Now, you might be wondering if the key stored in plaintext would actually be secured and the answer is "Yes and No". It is "Yes" due to the fact that Android enforce File-Based Encryption since Android 10, which provides a very strong hardware-backed encryption on all your app's internal storage using a hash generated from user's lock pattern or bio-metrics. So as long as your minimum SDK version is not less than Android 10, pretty much everything stored in your internal storage is secured enough that even attackers with physical access cannot retrieve these easily. In fact, this is also the reason Tink gave in their documentation on why you should not use Android KeyStore.

When Android Keystore is disabled or otherwise unavailable, keysets will be stored in cleartext. This is not as bad as it sounds because keysets remain inaccessible to any other apps running on the same device. Moreover, as of July 2020, most active Android devices support either full-disk encryption or file-based encryption, which provide strong security protection against key theft even from attackers with physical access to the device

Side note: Isn't it quite funny that Android which is developed by Google, said to use Android KeyStore but then Tink, which is also developed by Google said not to use Android KeyStore? 🤣

In addition, the only way an attacker could retrieves these data inside your internal app directory is if they rely on a method that require rooting the device. But then if an attacker have God mode enabled on a device, can Android Keystore really prevent it, some doesn't think so. It is also part of the reason why Google deprecated java crypto library because people were getting too comfortable storing sensitive data on the device when in reality, no frontend is secure!
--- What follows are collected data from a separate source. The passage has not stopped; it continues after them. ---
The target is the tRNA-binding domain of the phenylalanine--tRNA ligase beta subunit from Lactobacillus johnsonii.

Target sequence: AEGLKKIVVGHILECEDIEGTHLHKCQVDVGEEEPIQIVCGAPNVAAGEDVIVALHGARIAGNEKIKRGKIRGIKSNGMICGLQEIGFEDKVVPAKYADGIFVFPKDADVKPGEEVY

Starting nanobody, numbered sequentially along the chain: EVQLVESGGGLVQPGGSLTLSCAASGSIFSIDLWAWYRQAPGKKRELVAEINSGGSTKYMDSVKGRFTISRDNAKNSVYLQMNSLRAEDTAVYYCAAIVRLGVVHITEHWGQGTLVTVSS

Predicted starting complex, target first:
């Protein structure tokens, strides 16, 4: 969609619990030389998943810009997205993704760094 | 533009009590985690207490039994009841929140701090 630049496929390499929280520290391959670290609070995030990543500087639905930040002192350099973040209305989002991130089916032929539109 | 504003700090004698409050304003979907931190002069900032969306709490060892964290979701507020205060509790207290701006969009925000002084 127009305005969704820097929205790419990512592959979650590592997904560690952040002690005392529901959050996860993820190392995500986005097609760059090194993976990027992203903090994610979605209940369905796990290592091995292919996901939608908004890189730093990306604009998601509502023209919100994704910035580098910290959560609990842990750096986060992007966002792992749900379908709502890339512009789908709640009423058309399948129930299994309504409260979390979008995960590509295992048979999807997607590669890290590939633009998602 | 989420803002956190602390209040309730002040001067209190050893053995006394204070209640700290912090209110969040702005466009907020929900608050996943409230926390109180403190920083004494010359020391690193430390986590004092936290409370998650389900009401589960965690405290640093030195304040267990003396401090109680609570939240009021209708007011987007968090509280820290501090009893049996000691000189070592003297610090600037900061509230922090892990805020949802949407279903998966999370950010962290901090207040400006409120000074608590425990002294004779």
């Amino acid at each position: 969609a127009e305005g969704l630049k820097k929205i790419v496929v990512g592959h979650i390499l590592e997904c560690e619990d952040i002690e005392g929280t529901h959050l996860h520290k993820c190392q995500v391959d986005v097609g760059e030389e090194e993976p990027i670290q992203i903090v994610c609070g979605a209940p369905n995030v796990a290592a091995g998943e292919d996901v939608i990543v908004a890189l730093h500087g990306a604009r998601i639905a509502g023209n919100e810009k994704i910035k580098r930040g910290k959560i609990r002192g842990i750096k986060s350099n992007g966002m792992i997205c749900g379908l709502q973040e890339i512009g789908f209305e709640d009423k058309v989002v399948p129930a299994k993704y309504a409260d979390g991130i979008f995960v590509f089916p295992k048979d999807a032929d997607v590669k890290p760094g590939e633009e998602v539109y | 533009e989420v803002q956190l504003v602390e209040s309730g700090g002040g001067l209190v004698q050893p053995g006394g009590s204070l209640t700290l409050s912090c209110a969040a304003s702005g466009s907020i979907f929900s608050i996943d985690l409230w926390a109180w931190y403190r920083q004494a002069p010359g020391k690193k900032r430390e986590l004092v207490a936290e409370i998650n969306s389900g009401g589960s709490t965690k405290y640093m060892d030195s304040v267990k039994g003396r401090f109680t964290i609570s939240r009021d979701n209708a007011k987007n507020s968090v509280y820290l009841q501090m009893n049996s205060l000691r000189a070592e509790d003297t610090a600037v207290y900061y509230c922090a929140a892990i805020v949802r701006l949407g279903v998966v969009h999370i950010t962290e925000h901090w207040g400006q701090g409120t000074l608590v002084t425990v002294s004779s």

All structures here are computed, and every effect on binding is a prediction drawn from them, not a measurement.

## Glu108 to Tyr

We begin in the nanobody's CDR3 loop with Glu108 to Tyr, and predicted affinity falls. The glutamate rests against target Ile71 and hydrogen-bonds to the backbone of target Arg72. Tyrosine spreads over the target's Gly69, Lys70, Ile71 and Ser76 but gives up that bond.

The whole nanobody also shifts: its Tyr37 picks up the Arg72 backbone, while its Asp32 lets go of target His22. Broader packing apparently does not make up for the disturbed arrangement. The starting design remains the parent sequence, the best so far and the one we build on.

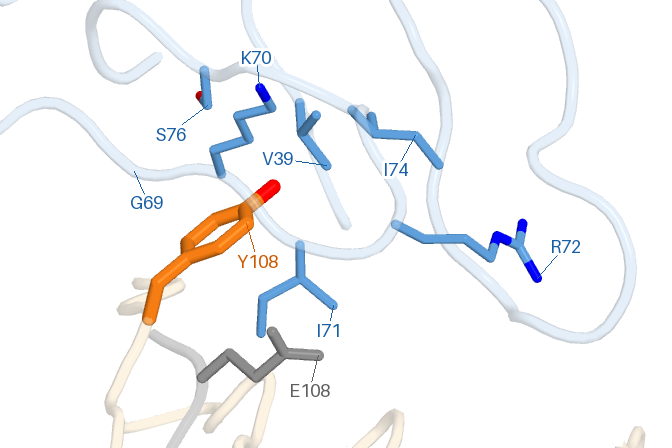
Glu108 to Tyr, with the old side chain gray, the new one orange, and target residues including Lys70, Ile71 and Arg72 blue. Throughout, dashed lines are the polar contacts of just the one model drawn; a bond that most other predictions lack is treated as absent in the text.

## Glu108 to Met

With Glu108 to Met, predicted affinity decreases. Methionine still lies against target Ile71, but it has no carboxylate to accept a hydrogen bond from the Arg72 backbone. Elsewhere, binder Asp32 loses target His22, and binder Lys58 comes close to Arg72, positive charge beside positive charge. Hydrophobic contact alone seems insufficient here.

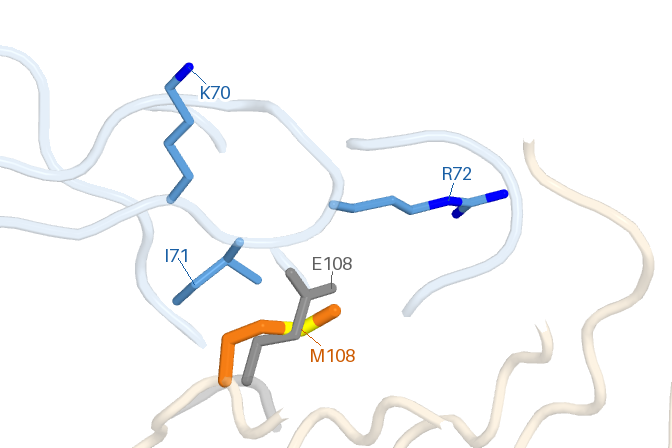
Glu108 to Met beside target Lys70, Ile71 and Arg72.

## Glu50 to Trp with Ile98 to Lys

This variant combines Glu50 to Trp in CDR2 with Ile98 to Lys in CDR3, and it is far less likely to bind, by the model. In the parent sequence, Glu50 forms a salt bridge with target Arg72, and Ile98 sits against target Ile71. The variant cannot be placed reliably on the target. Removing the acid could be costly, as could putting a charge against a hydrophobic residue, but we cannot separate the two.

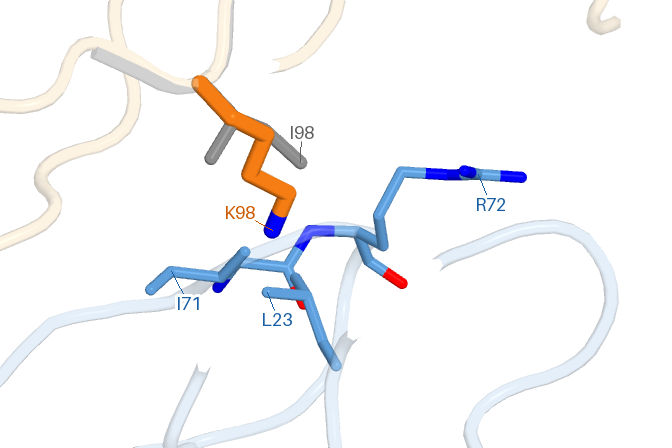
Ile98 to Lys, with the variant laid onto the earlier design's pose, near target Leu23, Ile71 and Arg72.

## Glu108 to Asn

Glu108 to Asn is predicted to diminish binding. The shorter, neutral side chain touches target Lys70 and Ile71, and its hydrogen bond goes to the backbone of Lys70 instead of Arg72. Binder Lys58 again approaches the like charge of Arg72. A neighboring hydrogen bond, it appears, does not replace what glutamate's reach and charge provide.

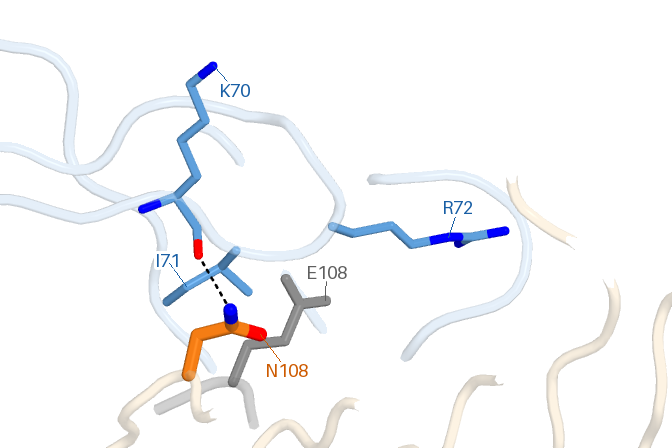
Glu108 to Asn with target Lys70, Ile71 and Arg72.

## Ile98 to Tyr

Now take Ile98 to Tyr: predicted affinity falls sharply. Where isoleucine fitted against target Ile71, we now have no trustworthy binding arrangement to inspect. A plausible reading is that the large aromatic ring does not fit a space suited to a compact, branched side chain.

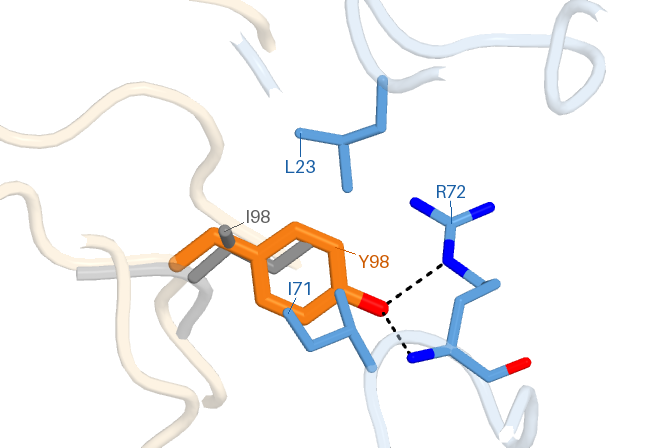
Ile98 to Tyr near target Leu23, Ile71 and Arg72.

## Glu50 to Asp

So instead of putting our key in AndroidKeyStore and petting ourselves on the back, we should be focusing our effort into data expiration strategies, cache pruning, key rotations, remote log out (which include data wipe), or in the best scenario, a system where we don't need to store sensitive data on the frontend at all. The key takeaway (Pun intended) is that it doesn't matter where you store your keys, the more important thing for your end to end encryption system is to have a Key Rotation Strategy, especially if you are planning to store keys for a long time instead of a one-off exchange. Cheers!